WHAT TO WORK ON: Please return every record below exactly as it stands.

--------------------

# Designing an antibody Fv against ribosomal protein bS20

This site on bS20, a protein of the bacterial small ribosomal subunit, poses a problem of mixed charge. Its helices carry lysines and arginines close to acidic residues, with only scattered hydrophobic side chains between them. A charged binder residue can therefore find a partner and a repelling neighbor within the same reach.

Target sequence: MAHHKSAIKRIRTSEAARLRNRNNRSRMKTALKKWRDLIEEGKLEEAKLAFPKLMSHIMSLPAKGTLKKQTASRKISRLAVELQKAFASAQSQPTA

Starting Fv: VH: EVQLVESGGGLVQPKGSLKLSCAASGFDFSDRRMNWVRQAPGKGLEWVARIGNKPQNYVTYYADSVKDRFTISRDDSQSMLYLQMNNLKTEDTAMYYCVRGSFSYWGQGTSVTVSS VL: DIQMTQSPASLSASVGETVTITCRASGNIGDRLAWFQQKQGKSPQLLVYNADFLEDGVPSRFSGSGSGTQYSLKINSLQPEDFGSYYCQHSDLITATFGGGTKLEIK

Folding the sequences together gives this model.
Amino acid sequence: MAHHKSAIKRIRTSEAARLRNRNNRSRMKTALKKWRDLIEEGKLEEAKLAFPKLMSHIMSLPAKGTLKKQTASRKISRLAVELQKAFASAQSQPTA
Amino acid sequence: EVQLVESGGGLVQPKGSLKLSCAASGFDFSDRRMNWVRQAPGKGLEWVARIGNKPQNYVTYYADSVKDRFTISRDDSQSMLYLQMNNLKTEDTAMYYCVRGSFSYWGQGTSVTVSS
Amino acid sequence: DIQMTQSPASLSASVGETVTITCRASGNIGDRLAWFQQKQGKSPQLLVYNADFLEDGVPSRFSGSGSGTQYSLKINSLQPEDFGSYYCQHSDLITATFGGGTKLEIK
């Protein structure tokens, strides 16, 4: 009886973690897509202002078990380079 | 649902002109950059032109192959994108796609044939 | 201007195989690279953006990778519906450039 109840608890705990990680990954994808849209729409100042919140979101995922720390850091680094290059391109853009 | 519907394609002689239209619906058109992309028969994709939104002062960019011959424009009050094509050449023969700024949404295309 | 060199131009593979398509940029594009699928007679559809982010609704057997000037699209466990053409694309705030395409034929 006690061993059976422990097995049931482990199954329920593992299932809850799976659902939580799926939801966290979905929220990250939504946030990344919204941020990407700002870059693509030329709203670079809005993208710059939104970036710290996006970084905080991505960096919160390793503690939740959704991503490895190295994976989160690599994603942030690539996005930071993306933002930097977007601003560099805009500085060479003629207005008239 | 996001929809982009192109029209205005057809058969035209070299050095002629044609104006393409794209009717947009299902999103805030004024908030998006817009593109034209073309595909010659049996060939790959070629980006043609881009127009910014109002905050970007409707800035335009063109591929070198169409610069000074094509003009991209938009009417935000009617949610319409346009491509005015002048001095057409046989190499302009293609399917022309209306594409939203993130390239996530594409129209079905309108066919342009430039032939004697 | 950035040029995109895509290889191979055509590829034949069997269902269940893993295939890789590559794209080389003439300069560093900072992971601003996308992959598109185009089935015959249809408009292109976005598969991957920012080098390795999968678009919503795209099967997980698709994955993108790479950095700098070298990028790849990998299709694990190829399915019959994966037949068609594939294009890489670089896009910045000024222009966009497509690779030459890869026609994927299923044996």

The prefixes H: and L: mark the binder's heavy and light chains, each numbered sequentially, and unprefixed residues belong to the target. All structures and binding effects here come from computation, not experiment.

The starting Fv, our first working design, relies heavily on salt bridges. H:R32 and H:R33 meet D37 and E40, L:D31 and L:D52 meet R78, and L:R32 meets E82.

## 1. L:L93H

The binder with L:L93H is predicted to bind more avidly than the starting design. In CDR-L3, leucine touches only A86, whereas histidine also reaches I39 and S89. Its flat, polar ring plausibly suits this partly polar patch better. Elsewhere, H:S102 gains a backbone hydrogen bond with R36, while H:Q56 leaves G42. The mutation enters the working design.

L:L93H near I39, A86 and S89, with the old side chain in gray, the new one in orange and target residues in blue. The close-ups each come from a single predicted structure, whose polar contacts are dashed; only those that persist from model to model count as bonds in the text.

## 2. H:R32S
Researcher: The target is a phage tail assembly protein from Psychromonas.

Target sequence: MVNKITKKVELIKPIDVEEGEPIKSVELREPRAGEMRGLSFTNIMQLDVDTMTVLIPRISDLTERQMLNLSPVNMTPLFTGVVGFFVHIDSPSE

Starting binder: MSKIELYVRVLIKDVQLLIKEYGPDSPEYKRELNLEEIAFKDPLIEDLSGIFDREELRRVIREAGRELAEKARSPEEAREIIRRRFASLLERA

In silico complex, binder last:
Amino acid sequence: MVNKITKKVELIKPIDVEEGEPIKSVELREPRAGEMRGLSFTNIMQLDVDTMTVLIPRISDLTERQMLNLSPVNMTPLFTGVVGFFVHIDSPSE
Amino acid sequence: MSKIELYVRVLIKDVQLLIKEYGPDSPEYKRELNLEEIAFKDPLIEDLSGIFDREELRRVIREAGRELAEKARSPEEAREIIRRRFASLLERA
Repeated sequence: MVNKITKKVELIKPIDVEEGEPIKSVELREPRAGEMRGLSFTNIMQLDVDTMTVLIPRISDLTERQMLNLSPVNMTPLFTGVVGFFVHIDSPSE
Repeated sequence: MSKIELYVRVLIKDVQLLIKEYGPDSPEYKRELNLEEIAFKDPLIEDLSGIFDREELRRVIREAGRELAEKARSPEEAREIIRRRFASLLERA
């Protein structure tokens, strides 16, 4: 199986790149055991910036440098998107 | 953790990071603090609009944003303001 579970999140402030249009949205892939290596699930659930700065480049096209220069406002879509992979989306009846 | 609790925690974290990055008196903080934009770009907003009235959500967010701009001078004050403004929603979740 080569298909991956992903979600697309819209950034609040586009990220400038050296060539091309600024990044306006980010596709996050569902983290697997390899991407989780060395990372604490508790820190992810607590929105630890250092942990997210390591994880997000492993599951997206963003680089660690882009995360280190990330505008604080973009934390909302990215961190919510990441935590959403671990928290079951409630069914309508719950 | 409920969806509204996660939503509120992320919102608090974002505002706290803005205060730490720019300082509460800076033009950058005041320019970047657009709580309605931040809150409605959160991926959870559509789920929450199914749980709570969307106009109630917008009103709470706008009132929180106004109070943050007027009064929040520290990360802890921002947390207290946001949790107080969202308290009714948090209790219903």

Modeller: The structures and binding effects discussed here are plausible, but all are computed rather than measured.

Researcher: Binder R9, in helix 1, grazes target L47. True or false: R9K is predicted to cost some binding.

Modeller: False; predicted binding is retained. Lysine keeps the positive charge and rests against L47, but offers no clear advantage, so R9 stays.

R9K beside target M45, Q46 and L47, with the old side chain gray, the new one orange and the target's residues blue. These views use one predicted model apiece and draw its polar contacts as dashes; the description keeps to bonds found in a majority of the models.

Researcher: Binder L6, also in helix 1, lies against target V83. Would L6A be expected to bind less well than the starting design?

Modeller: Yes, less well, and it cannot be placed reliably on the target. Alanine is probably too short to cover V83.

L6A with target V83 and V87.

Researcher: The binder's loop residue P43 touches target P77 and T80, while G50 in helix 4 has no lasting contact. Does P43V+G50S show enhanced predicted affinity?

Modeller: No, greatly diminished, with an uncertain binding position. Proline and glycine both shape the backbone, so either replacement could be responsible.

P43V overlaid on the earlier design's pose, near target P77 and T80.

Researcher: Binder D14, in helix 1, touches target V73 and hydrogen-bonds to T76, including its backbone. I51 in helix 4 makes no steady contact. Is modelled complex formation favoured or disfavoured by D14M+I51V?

--------------------

TASK SOLUTION:
# Designing an antibody Fv against ribosomal protein bS20

This site on bS20, a protein of the bacterial small ribosomal subunit, poses a problem of mixed charge. Its helices carry lysines and arginines close to acidic residues, with only scattered hydrophobic side chains between them. A charged binder residue can therefore find a partner and a repelling neighbor within the same reach.

Target sequence: MAHHKSAIKRIRTSEAARLRNRNNRSRMKTALKKWRDLIEEGKLEEAKLAFPKLMSHIMSLPAKGTLKKQTASRKISRLAVELQKAFASAQSQPTA

Starting Fv: VH: EVQLVESGGGLVQPKGSLKLSCAASGFDFSDRRMNWVRQAPGKGLEWVARIGNKPQNYVTYYADSVKDRFTISRDDSQSMLYLQMNNLKTEDTAMYYCVRGSFSYWGQGTSVTVSS VL: DIQMTQSPASLSASVGETVTITCRASGNIGDRLAWFQQKQGKSPQLLVYNADFLEDGVPSRFSGSGSGTQYSLKINSLQPEDFGSYYCQHSDLITATFGGGTKLEIK

Folding the sequences together gives this model.
Amino acid sequence: MAHHKSAIKRIRTSEAARLRNRNNRSRMKTALKKWRDLIEEGKLEEAKLAFPKLMSHIMSLPAKGTLKKQTASRKISRLAVELQKAFASAQSQPTA
Amino acid sequence: EVQLVESGGGLVQPKGSLKLSCAASGFDFSDRRMNWVRQAPGKGLEWVARIGNKPQNYVTYYADSVKDRFTISRDDSQSMLYLQMNNLKTEDTAMYYCVRGSFSYWGQGTSVTVSS
Amino acid sequence: DIQMTQSPASLSASVGETVTITCRASGNIGDRLAWFQQKQGKSPQLLVYNADFLEDGVPSRFSGSGSGTQYSLKINSLQPEDFGSYYCQHSDLITATFGGGTKLEIK
């Protein structure tokens, strides 16, 4: 009886973690897509202002078990380079 | 649902002109950059032109192959994108796609044939 | 201007195989690279953006990778519906450039 109840608890705990990680990954994808849209729409100042919140979101995922720390850091680094290059391109853009 | 519907394609002689239209619906058109992309028969994709939104002062960019011959424009009050094509050449023969700024949404295309 | 060199131009593979398509940029594009699928007679559809982010609704057997000037699209466990053409694309705030395409034929 006690061993059976422990097995049931482990199954329920593992299932809850799976659902939580799926939801966290979905929220990250939504946030990344919204941020990407700002870059693509030329709203670079809005993208710059939104970036710290996006970084905080991505960096919160390793503690939740959704991503490895190295994976989160690599994603942030690539996005930071993306933002930097977007601003560099805009500085060479003629207005008239 | 996001929809982009192109029209205005057809058969035209070299050095002629044609104006393409794209009717947009299902999103805030004024908030998006817009593109034209073309595909010659049996060939790959070629980006043609881009127009910014109002905050970007409707800035335009063109591929070198169409610069000074094509003009991209938009009417935000009617949610319409346009491509005015002048001095057409046989190499302009293609399917022309209306594409939203993130390239996530594409129209079905309108066919342009430039032939004697 | 950035040029995109895509290889191979055509590829034949069997269902269940893993295939890789590559794209080389003439300069560093900072992971601003996308992959598109185009089935015959249809408009292109976005598969991957920012080098390795999968678009919503795209099967997980698709994955993108790479950095700098070298990028790849990998299709694990190829399915019959994966037949068609594939294009890489670089896009910045000024222009966009497509690779030459890869026609994927299923044996």

The prefixes H: and L: mark the binder's heavy and light chains, each numbered sequentially, and unprefixed residues belong to the target. All structures and binding effects here come from computation, not experiment.

The starting Fv, our first working design, relies heavily on salt bridges. H:R32 and H:R33 meet D37 and E40, L:D31 and L:D52 meet R78, and L:R32 meets E82.

## 1. L:L93H

The binder with L:L93H is predicted to bind more avidly than the starting design. In CDR-L3, leucine touches only A86, whereas histidine also reaches I39 and S89. Its flat, polar ring plausibly suits this partly polar patch better. Elsewhere, H:S102 gains a backbone hydrogen bond with R36, while H:Q56 leaves G42. The mutation enters the working design.

L:L93H near I39, A86 and S89, with the old side chain in gray, the new one in orange and target residues in blue. The close-ups each come from a single predicted structure, whose polar contacts are dashed; only those that persist from model to model count as bonds in the text.

## 2. H:R32S
Researcher: The target is a phage tail assembly protein from Psychromonas.

Target sequence: MVNKITKKVELIKPIDVEEGEPIKSVELREPRAGEMRGLSFTNIMQLDVDTMTVLIPRISDLTERQMLNLSPVNMTPLFTGVVGFFVHIDSPSE

Starting binder: MSKIELYVRVLIKDVQLLIKEYGPDSPEYKRELNLEEIAFKDPLIEDLSGIFDREELRRVIREAGRELAEKARSPEEAREIIRRRFASLLERA

In silico complex, binder last:
Amino acid sequence: MVNKITKKVELIKPIDVEEGEPIKSVELREPRAGEMRGLSFTNIMQLDVDTMTVLIPRISDLTERQMLNLSPVNMTPLFTGVVGFFVHIDSPSE
Amino acid sequence: MSKIELYVRVLIKDVQLLIKEYGPDSPEYKRELNLEEIAFKDPLIEDLSGIFDREELRRVIREAGRELAEKARSPEEAREIIRRRFASLLERA
Repeated sequence: MVNKITKKVELIKPIDVEEGEPIKSVELREPRAGEMRGLSFTNIMQLDVDTMTVLIPRISDLTERQMLNLSPVNMTPLFTGVVGFFVHIDSPSE
Repeated sequence: MSKIELYVRVLIKDVQLLIKEYGPDSPEYKRELNLEEIAFKDPLIEDLSGIFDREELRRVIREAGRELAEKARSPEEAREIIRRRFASLLERA
């Protein structure tokens, strides 16, 4: 199986790149055991910036440098998107 | 953790990071603090609009944003303001 579970999140402030249009949205892939290596699930659930700065480049096209220069406002879509992979989306009846 | 609790925690974290990055008196903080934009770009907003009235959500967010701009001078004050403004929603979740 080569298909991956992903979600697309819209950034609040586009990220400038050296060539091309600024990044306006980010596709996050569902983290697997390899991407989780060395990372604490508790820190992810607590929105630890250092942990997210390591994880997000492993599951997206963003680089660690882009995360280190990330505008604080973009934390909302990215961190919510990441935590959403671990928290079951409630069914309508719950 | 409920969806509204996660939503509120992320919102608090974002505002706290803005205060730490720019300082509460800076033009950058005041320019970047657009709580309605931040809150409605959160991926959870559509789920929450199914749980709570969307106009109630917008009103709470706008009132929180106004109070943050007027009064929040520290990360802890921002947390207290946001949790107080969202308290009714948090209790219903």

Modeller: The structures and binding effects discussed here are plausible, but all are computed rather than measured.

Researcher: Binder R9, in helix 1, grazes target L47. True or false: R9K is predicted to cost some binding.

Modeller: False; predicted binding is retained. Lysine keeps the positive charge and rests against L47, but offers no clear advantage, so R9 stays.

R9K beside target M45, Q46 and L47, with the old side chain gray, the new one orange and the target's residues blue. These views use one predicted model apiece and draw its polar contacts as dashes; the description keeps to bonds found in a majority of the models.

Researcher: Binder L6, also in helix 1, lies against target V83. Would L6A be expected to bind less well than the starting design?

Modeller: Yes, less well, and it cannot be placed reliably on the target. Alanine is probably too short to cover V83.

L6A with target V83 and V87.

Researcher: The binder's loop residue P43 touches target P77 and T80, while G50 in helix 4 has no lasting contact. Does P43V+G50S show enhanced predicted affinity?

Modeller: No, greatly diminished, with an uncertain binding position. Proline and glycine both shape the backbone, so either replacement could be responsible.

P43V overlaid on the earlier design's pose, near target P77 and T80.

Researcher: Binder D14, in helix 1, touches target V73 and hydrogen-bonds to T76, including its backbone. I51 in helix 4 makes no steady contact. Is modelled complex formation favoured or disfavoured by D14M+I51V?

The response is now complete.